The IHS did not respond to questions from The Washington Post, but it agreed with the GAO’s recommendations, including to better monitor medical equipment and implement a plan to correct problems. Some officials told the GAO the funds available for medical equipment “are insufficient for their needs.” The problems probably would not have gotten so bad, however, had the IHS management paid more attention to its facilities.
“The state of medical equipment at IHS federally operated facilities cannot be determined because IHS does not have complete or reliable data,” GAO auditors said. “… IHS leadership was not aware of these problems until GAO’s review and does not know the extent to which similar problems may exist” across its facilities. That indicates the IHS’s “current monitoring activities are not effective.”

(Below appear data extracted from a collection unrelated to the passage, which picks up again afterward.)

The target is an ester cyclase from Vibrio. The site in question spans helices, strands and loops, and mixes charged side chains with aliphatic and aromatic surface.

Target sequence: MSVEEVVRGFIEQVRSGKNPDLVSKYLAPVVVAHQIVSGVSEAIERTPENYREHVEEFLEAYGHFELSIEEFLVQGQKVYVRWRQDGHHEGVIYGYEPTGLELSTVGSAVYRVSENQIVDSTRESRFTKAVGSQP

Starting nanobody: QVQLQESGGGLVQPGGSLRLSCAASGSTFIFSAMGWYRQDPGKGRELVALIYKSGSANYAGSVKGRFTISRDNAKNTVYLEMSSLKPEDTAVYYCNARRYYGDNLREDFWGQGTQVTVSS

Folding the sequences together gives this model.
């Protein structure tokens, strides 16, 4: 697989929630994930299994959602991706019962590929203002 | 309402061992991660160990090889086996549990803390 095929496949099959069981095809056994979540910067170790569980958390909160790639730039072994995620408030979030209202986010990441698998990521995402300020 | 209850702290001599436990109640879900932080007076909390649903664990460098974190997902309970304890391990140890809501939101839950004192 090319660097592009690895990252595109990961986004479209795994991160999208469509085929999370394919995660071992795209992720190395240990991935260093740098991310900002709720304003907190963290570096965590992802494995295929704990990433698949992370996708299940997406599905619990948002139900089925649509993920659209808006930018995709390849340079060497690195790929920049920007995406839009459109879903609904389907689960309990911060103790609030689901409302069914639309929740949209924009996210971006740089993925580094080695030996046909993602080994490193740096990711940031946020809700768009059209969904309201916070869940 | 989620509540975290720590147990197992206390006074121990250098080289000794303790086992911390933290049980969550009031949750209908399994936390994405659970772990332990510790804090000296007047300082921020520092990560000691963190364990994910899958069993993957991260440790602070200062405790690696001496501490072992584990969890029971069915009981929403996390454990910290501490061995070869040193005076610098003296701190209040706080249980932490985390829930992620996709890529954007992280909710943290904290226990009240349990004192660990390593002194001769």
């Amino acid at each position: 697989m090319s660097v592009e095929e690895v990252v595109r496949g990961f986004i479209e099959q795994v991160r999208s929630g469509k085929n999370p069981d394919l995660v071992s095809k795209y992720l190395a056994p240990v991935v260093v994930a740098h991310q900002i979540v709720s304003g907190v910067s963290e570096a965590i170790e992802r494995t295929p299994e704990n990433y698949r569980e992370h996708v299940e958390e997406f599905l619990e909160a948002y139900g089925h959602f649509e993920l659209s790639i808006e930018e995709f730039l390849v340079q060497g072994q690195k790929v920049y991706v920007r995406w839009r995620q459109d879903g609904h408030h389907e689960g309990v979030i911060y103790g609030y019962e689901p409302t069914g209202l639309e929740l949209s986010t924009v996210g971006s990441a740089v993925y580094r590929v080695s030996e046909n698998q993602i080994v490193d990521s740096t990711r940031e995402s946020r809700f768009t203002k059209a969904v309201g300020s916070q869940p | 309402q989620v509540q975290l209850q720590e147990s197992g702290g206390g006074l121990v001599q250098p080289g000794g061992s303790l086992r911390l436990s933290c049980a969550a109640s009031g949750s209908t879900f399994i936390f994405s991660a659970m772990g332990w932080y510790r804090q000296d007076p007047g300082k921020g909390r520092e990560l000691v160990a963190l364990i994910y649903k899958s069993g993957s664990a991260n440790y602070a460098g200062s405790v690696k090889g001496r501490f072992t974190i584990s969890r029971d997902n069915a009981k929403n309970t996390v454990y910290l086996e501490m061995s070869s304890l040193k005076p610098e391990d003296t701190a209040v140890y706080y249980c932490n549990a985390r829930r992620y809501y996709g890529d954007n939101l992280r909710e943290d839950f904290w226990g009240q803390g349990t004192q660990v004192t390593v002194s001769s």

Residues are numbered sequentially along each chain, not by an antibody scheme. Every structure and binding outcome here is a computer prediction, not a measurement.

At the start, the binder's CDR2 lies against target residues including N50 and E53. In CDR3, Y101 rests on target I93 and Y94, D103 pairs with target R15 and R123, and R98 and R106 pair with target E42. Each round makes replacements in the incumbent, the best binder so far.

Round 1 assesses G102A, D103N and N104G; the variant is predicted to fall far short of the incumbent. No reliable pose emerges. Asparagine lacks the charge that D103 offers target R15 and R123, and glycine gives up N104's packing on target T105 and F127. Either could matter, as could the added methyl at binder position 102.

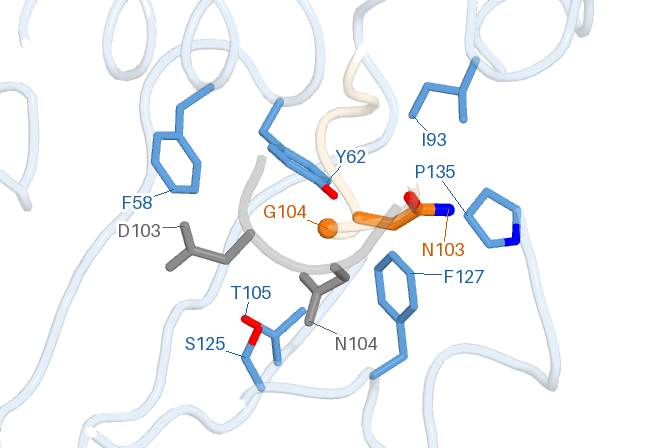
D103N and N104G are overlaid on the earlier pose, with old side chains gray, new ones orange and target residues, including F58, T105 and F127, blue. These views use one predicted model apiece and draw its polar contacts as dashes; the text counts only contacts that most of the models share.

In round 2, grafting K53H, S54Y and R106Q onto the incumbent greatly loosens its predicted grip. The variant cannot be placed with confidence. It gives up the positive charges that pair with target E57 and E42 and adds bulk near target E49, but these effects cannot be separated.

Rep. Frank Pallone Jr. (N.J.), the top Democrat on the House Energy and Commerce Committee, told The Post: “This report is alarming and underscores why Congress must increase funding for the Indian Health Service. We requested this report after hearing from tribal representatives and provider groups that old and inadequate facilities and medical equipment challenge IHS’s ability to provide quality care to tribal members, and this report confirms those challenges.”
At the November hearing, Tony Hillaire, chairman of the Lummi Indian Business Council in Washington state, rhetorically questioned the senators about the personal impact of fentanyl deaths. “Just how many funerals have you been to in the last year? How many have you been to in the last month, in the last week?” he asked. “And for us, it’s pretty much every day, and that’s not just for fentanyl overdose, which has been completely devastating, but also all of the health disparities that we see at Lummi Nation that we are up against.”
Bryce Kirk, a councilman for the Fort Peck Assiniboine and Sioux tribes on the Fort Peck Indian Reservation in Montana, spoke about his brothers lost to fentanyl. “We in Fort Peck have lost a generation of kids right now, and we got grandkids taking care of great-grandma — we got grandparents taking care of great-grandchildren, because the grandchildren that they were taking care of, are now lost in the addictions that we face today,” said the self-described recovered addict, as he called for more policing and behavioral health services.
Claradina Soto, a University of Southern California professor of Navajo and Jemez Pueblo descent, pressed the need to expand “Native-specific and culturally centered services” that include “healing ceremonies such as prayers, smudging, sweat lodges and meeting with traditional healers.”
“Studies have found that many Native community members do strongly favor traditional healing over strict medication use,” she added at the hearing. “… Healing begins with culture and with practices that are grounded in our traditional way of life.”
Echoing that, Schatz said by email that “the federal government must continue supporting these Native-led solutions and do more to ensure IHS facilities have the resources and equipment needed to promote the health and well-being of Native communities across the country.”
Kirk welcomed that assistance, but without Washington telling Indian Country what to do.
“We as Indian people are resilient and will continue to come out of this as we always have,” Kirk said. “But we need additional support from all parts of the federal government, and we need federal agencies to be true partners with us in this effort. We don’t need bureaucrats in D.C. telling us how to solve the problem.”